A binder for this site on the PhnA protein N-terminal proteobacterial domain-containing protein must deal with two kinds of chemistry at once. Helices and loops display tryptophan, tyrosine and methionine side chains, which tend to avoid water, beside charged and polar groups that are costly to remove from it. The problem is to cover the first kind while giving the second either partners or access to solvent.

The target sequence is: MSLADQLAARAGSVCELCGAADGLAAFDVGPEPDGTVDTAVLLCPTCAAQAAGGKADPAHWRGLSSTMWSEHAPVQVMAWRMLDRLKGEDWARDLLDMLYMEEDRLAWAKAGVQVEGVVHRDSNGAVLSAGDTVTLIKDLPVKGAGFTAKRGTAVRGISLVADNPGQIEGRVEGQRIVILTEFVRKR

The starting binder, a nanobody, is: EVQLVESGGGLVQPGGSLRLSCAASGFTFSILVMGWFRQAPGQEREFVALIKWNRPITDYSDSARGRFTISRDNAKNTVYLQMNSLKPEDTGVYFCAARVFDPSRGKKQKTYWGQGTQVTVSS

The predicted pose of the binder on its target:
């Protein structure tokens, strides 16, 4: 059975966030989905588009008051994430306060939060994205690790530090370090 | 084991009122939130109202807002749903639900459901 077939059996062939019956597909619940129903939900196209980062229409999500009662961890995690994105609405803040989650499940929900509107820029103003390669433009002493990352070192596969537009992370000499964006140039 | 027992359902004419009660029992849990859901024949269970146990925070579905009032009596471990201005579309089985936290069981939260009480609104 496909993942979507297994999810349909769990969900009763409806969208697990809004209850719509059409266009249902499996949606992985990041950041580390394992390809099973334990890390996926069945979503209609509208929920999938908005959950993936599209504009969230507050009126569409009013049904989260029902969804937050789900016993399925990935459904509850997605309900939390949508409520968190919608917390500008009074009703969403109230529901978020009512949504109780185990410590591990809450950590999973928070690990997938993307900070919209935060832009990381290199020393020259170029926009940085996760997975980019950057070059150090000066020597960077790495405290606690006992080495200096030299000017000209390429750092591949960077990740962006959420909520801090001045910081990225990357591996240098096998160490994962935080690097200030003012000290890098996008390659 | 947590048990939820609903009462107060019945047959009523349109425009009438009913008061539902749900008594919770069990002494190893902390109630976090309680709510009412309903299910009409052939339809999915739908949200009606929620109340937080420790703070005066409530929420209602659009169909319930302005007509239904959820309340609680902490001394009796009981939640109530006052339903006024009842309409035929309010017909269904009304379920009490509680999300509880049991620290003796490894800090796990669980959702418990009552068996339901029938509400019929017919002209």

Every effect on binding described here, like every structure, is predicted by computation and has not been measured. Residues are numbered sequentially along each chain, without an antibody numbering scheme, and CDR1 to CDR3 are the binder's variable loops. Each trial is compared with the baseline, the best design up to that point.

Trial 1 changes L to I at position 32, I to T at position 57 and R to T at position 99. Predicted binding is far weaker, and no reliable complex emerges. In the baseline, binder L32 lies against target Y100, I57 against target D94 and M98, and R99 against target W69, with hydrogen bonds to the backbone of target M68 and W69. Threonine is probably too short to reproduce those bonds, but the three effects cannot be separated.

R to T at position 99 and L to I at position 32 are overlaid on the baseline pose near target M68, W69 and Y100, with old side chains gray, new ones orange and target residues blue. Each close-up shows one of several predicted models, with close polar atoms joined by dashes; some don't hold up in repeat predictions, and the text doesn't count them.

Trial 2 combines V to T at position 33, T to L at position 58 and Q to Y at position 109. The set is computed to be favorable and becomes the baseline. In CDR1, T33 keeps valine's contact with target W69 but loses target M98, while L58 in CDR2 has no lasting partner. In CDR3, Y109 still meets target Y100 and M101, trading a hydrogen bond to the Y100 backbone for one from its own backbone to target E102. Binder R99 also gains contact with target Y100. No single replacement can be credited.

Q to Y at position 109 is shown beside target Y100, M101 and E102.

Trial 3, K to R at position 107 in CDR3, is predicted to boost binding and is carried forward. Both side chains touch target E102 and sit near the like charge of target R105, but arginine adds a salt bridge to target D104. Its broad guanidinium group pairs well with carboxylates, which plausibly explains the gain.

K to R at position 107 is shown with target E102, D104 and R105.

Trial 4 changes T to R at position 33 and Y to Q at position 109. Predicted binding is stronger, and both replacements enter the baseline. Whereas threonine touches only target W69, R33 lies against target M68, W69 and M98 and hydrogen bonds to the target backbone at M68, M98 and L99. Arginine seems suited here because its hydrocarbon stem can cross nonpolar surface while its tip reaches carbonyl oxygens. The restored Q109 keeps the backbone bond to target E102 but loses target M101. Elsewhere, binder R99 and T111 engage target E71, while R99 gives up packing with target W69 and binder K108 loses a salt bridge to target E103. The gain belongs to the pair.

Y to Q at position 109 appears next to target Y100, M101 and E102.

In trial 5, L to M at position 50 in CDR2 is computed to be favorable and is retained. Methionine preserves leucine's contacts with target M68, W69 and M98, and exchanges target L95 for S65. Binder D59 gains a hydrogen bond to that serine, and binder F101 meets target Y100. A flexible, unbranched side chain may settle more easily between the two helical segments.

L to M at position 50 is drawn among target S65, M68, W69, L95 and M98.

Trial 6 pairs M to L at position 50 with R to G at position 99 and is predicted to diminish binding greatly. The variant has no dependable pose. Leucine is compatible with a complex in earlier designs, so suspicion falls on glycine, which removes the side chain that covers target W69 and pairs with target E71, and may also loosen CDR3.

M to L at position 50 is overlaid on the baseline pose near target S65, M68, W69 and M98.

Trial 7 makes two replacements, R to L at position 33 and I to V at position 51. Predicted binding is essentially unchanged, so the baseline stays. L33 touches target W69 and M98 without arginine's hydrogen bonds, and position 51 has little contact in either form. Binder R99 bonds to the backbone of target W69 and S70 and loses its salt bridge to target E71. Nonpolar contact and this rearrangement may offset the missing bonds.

•••

Go through the records and set each one down again, unchanged.

## [Problem solution]
A binder for this site on the PhnA protein N-terminal proteobacterial domain-containing protein must deal with two kinds of chemistry at once. Helices and loops display tryptophan, tyrosine and methionine side chains, which tend to avoid water, beside charged and polar groups that are costly to remove from it. The problem is to cover the first kind while giving the second either partners or access to solvent.

The target sequence is: MSLADQLAARAGSVCELCGAADGLAAFDVGPEPDGTVDTAVLLCPTCAAQAAGGKADPAHWRGLSSTMWSEHAPVQVMAWRMLDRLKGEDWARDLLDMLYMEEDRLAWAKAGVQVEGVVHRDSNGAVLSAGDTVTLIKDLPVKGAGFTAKRGTAVRGISLVADNPGQIEGRVEGQRIVILTEFVRKR

The starting binder, a nanobody, is: EVQLVESGGGLVQPGGSLRLSCAASGFTFSILVMGWFRQAPGQEREFVALIKWNRPITDYSDSARGRFTISRDNAKNTVYLQMNSLKPEDTGVYFCAARVFDPSRGKKQKTYWGQGTQVTVSS

The predicted pose of the binder on its target:
């Protein structure tokens, strides 16, 4: 059975966030989905588009008051994430306060939060994205690790530090370090 | 084991009122939130109202807002749903639900459901 077939059996062939019956597909619940129903939900196209980062229409999500009662961890995690994105609405803040989650499940929900509107820029103003390669433009002493990352070192596969537009992370000499964006140039 | 027992359902004419009660029992849990859901024949269970146990925070579905009032009596471990201005579309089985936290069981939260009480609104 496909993942979507297994999810349909769990969900009763409806969208697990809004209850719509059409266009249902499996949606992985990041950041580390394992390809099973334990890390996926069945979503209609509208929920999938908005959950993936599209504009969230507050009126569409009013049904989260029902969804937050789900016993399925990935459904509850997605309900939390949508409520968190919608917390500008009074009703969403109230529901978020009512949504109780185990410590591990809450950590999973928070690990997938993307900070919209935060832009990381290199020393020259170029926009940085996760997975980019950057070059150090000066020597960077790495405290606690006992080495200096030299000017000209390429750092591949960077990740962006959420909520801090001045910081990225990357591996240098096998160490994962935080690097200030003012000290890098996008390659 | 947590048990939820609903009462107060019945047959009523349109425009009438009913008061539902749900008594919770069990002494190893902390109630976090309680709510009412309903299910009409052939339809999915739908949200009606929620109340937080420790703070005066409530929420209602659009169909319930302005007509239904959820309340609680902490001394009796009981939640109530006052339903006024009842309409035929309010017909269904009304379920009490509680999300509880049991620290003796490894800090796990669980959702418990009552068996339901029938509400019929017919002209």

Every effect on binding described here, like every structure, is predicted by computation and has not been measured. Residues are numbered sequentially along each chain, without an antibody numbering scheme, and CDR1 to CDR3 are the binder's variable loops. Each trial is compared with the baseline, the best design up to that point.

Trial 1 changes L to I at position 32, I to T at position 57 and R to T at position 99. Predicted binding is far weaker, and no reliable complex emerges. In the baseline, binder L32 lies against target Y100, I57 against target D94 and M98, and R99 against target W69, with hydrogen bonds to the backbone of target M68 and W69. Threonine is probably too short to reproduce those bonds, but the three effects cannot be separated.

R to T at position 99 and L to I at position 32 are overlaid on the baseline pose near target M68, W69 and Y100, with old side chains gray, new ones orange and target residues blue. Each close-up shows one of several predicted models, with close polar atoms joined by dashes; some don't hold up in repeat predictions, and the text doesn't count them.

Trial 2 combines V to T at position 33, T to L at position 58 and Q to Y at position 109. The set is computed to be favorable and becomes the baseline. In CDR1, T33 keeps valine's contact with target W69 but loses target M98, while L58 in CDR2 has no lasting partner. In CDR3, Y109 still meets target Y100 and M101, trading a hydrogen bond to the Y100 backbone for one from its own backbone to target E102. Binder R99 also gains contact with target Y100. No single replacement can be credited.

Q to Y at position 109 is shown beside target Y100, M101 and E102.

Trial 3, K to R at position 107 in CDR3, is predicted to boost binding and is carried forward. Both side chains touch target E102 and sit near the like charge of target R105, but arginine adds a salt bridge to target D104. Its broad guanidinium group pairs well with carboxylates, which plausibly explains the gain.

K to R at position 107 is shown with target E102, D104 and R105.

Trial 4 changes T to R at position 33 and Y to Q at position 109. Predicted binding is stronger, and both replacements enter the baseline. Whereas threonine touches only target W69, R33 lies against target M68, W69 and M98 and hydrogen bonds to the target backbone at M68, M98 and L99. Arginine seems suited here because its hydrocarbon stem can cross nonpolar surface while its tip reaches carbonyl oxygens. The restored Q109 keeps the backbone bond to target E102 but loses target M101. Elsewhere, binder R99 and T111 engage target E71, while R99 gives up packing with target W69 and binder K108 loses a salt bridge to target E103. The gain belongs to the pair.

Y to Q at position 109 appears next to target Y100, M101 and E102.

In trial 5, L to M at position 50 in CDR2 is computed to be favorable and is retained. Methionine preserves leucine's contacts with target M68, W69 and M98, and exchanges target L95 for S65. Binder D59 gains a hydrogen bond to that serine, and binder F101 meets target Y100. A flexible, unbranched side chain may settle more easily between the two helical segments.

L to M at position 50 is drawn among target S65, M68, W69, L95 and M98.

Trial 6 pairs M to L at position 50 with R to G at position 99 and is predicted to diminish binding greatly. The variant has no dependable pose. Leucine is compatible with a complex in earlier designs, so suspicion falls on glycine, which removes the side chain that covers target W69 and pairs with target E71, and may also loosen CDR3.

M to L at position 50 is overlaid on the baseline pose near target S65, M68, W69 and M98.

Trial 7 makes two replacements, R to L at position 33 and I to V at position 51. Predicted binding is essentially unchanged, so the baseline stays. L33 touches target W69 and M98 without arginine's hydrogen bonds, and position 51 has little contact in either form. Binder R99 bonds to the backbone of target W69 and S70 and loses its salt bridge to target E71. Nonpolar contact and this rearrangement may offset the missing bonds.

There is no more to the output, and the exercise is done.